In an article from the New York Times entitled “Clinton Gives War Critics New Answer on ’02 Vote,” we find that Clinton has… pretty much stayed the same. Here’s the Times:
…yesterday morning Mrs. Clinton rolled out a new response to those demanding contrition: She said she was willing to lose support from voters rather than make an apology she did not believe in.
So Clinton is sticking to her guns. She told an audience in New Hampshire that “If the most important thing to any of you is choosing someone who did not cast that vote or has said his vote was a mistake, then there are others to choose from.” She is referring to Obama in the first and Edwards in the second.
This makes me think that the stance isn’t just a political calculation but instead a deeply held belief that she will not let become a matter of political convenience. But then you read these paragraphs from Times, and it all just feels like stupid campaign politics.
“She is in a box now on her Iraq vote, but she doesn’t want to be in a different, even worse box — the vacillating, flip-flopping Democratic candidate that went to defeat in 2000 and ’04,” said one adviser to Mrs. Clinton.
Indeed, Mrs. Clinton believes that reversing course on her vote would invite the charge of flip-flopping that damaged Mr. Kerry or provoke the kind of accusations of political expediency that hung over Al Gore in 2000 and her and her husband, President Bill Clinton, in the 1990s, several advisers said. She has argued to associates in private discussions that Mr. Gore and Mr. Kerry lost, in part, because they could not convince enough Americans that they were resolute on national security, the associates said.
So it’s a matter of image and avoiding the flip-flop label. First of all, I can’t imagine that a single flip-flop on this issue will be more damaging than Clinton refusing to apologize for an increasingly catastrophic war at every campaign stop over the next year plus. Second, I’m willing to tolerate campaign trail politics on a lot of different issues, but the Iraq War evokes a deep, visceral response from me: I want it addressed plainly and genuinely, without guile. I don’t want it trivialized by political calculations. I think voters on the trail want the same. See my last post on this issue, wherein a voter asked Clinton a question begging — literally begging! — for a straightforward but deeply felt response.
What does she actually believe? What is masked by all the political considerations?

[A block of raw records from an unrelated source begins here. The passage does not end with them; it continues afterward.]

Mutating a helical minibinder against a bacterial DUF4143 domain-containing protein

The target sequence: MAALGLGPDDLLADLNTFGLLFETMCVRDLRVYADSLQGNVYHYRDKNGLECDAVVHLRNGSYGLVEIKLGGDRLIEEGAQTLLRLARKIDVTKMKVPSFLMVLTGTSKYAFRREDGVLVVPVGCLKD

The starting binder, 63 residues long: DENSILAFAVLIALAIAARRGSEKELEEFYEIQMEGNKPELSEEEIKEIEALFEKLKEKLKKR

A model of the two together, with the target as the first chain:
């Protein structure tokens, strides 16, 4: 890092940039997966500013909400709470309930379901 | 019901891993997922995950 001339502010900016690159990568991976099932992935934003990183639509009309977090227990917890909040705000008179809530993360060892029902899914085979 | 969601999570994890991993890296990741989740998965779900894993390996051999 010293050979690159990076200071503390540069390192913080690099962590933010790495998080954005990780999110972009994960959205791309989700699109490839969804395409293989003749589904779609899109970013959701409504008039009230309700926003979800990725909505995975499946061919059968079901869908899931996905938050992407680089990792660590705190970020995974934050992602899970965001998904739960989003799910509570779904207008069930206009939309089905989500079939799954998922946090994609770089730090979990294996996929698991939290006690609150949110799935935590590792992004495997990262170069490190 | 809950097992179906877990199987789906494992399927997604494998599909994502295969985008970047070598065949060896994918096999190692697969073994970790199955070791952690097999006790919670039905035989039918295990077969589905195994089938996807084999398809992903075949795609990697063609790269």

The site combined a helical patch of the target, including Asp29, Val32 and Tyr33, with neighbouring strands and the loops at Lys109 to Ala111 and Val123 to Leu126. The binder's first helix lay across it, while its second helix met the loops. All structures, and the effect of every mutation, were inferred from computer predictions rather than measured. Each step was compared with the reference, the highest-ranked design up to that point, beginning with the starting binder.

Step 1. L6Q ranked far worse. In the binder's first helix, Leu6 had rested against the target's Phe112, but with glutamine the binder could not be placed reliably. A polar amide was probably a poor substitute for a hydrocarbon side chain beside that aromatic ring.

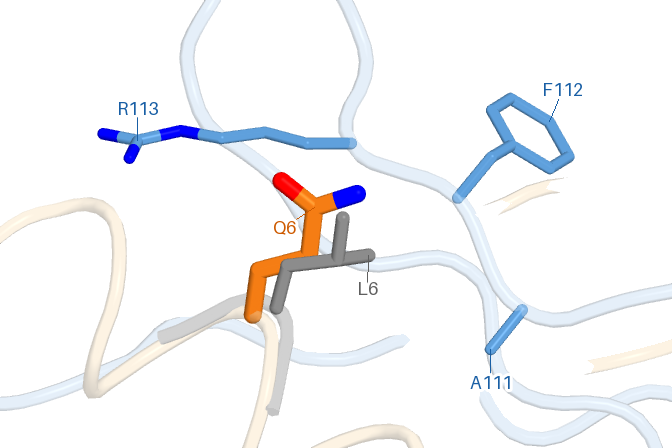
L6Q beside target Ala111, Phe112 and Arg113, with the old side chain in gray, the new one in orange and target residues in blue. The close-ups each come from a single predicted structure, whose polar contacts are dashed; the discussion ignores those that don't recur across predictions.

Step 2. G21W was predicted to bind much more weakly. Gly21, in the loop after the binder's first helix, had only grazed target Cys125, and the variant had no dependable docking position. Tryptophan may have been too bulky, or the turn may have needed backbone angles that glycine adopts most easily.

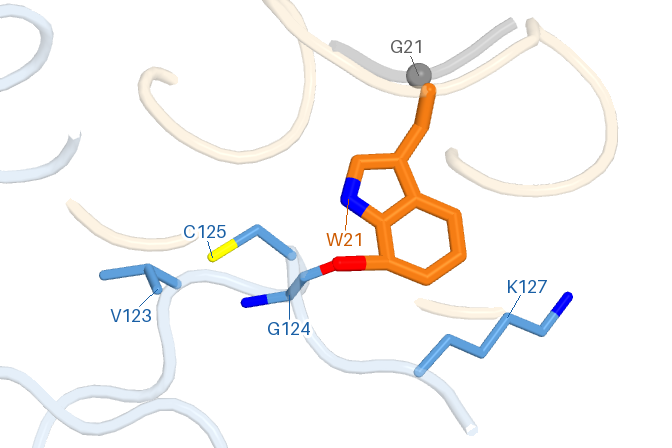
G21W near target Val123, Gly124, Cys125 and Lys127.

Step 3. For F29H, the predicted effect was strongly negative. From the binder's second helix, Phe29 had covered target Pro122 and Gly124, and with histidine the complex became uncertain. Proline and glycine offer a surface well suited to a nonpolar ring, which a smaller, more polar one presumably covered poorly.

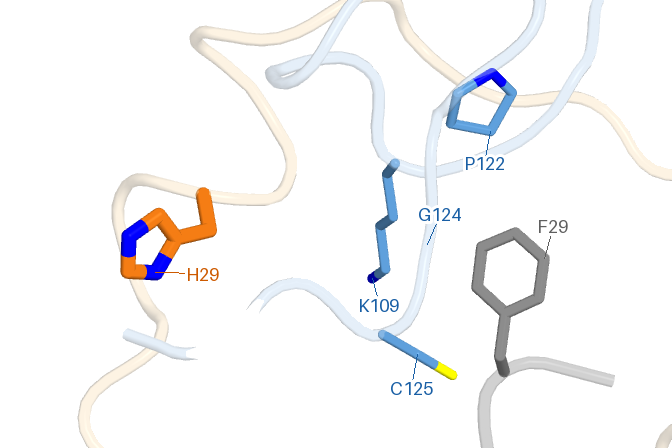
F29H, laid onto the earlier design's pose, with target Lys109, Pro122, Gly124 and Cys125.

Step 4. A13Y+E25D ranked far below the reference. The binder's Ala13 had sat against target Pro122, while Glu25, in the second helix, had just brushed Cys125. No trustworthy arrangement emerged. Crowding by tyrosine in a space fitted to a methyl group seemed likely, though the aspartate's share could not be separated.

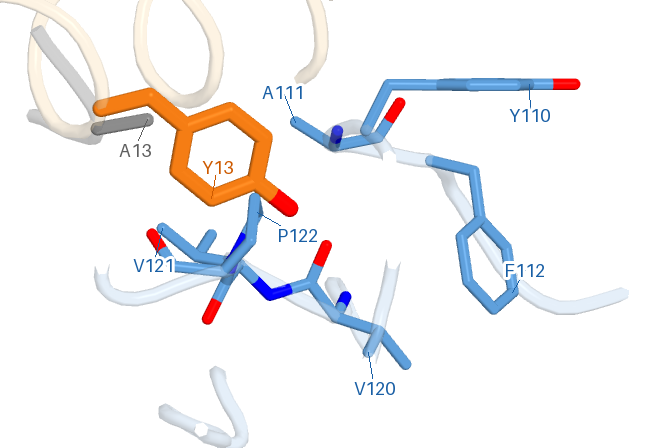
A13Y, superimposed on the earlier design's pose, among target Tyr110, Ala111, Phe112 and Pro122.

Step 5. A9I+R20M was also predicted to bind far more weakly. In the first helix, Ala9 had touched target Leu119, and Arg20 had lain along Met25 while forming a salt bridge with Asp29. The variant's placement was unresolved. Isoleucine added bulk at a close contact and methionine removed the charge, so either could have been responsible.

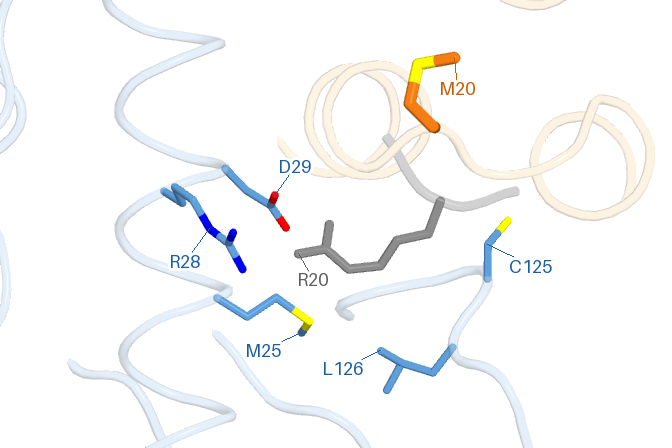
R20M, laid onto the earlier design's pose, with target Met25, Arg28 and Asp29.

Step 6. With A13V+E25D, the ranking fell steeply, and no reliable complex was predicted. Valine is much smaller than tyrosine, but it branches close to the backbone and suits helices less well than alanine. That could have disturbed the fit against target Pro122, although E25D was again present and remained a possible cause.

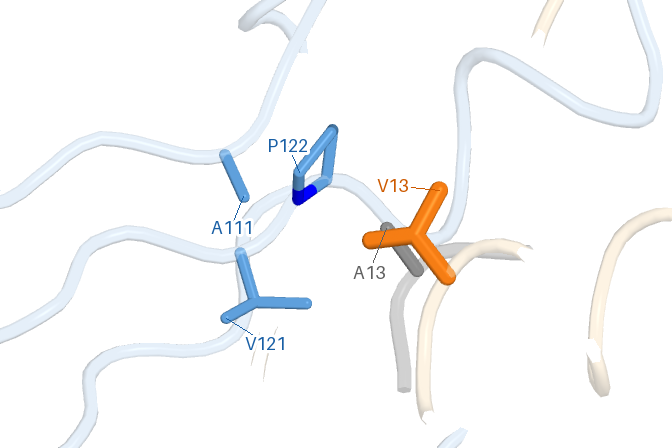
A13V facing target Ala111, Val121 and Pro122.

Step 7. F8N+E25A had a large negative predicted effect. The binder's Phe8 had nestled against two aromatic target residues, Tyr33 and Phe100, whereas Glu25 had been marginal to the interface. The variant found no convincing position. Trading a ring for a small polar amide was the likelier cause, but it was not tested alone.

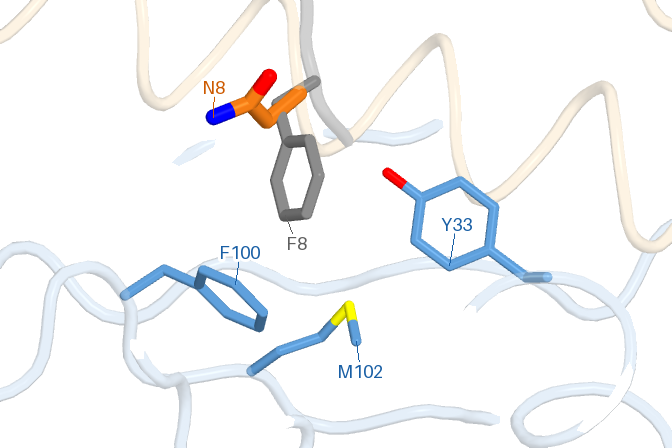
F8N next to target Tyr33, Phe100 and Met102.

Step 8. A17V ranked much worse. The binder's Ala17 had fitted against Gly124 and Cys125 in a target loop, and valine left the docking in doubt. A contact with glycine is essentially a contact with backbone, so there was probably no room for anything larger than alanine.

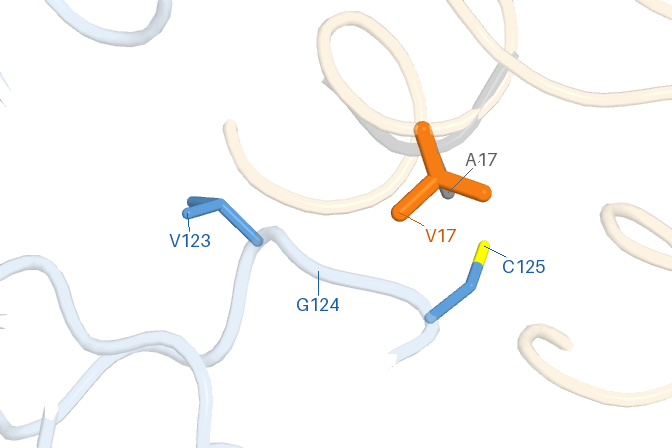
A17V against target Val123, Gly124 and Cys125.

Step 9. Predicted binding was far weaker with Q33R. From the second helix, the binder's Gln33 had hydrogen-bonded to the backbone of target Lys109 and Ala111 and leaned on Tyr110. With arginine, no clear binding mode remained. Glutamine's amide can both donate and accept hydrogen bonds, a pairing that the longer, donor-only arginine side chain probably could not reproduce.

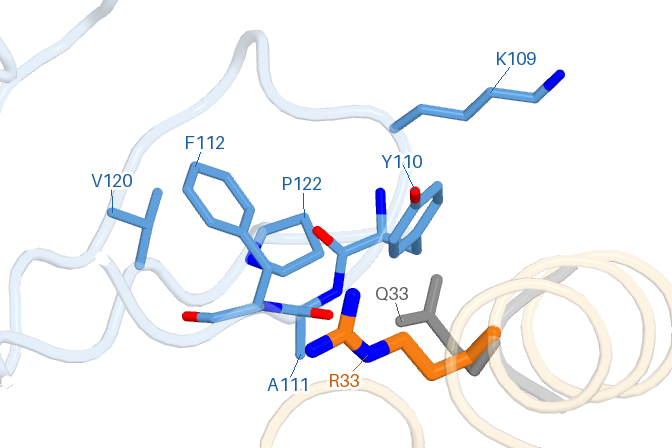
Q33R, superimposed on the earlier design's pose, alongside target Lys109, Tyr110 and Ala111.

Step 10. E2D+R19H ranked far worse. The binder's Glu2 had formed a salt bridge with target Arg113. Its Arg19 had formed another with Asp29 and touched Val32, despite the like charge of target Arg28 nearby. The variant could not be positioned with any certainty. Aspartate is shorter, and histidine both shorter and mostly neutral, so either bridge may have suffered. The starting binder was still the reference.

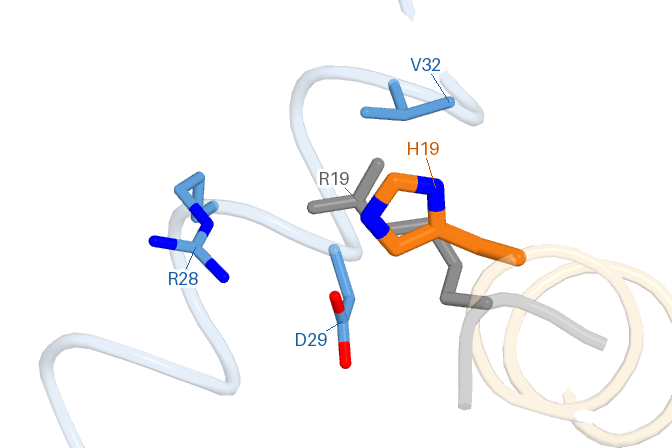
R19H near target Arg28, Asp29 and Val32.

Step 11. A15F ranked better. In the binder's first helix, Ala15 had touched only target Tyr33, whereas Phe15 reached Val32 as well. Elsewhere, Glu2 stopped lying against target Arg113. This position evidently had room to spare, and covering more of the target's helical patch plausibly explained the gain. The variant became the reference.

I don’t feel like I know, which is murder for her candidacy.
But as long as we’re playing the horse race game…. Hillary Clinton simply will not be able to stick to her guns on this in the long run (because of clear and almost fatal damage to her campaign hopes as months go by) and in the end will be forced to apologize — making it look like she caved. She should apologize now when she still has some control over the circumstances and coverage of the thing.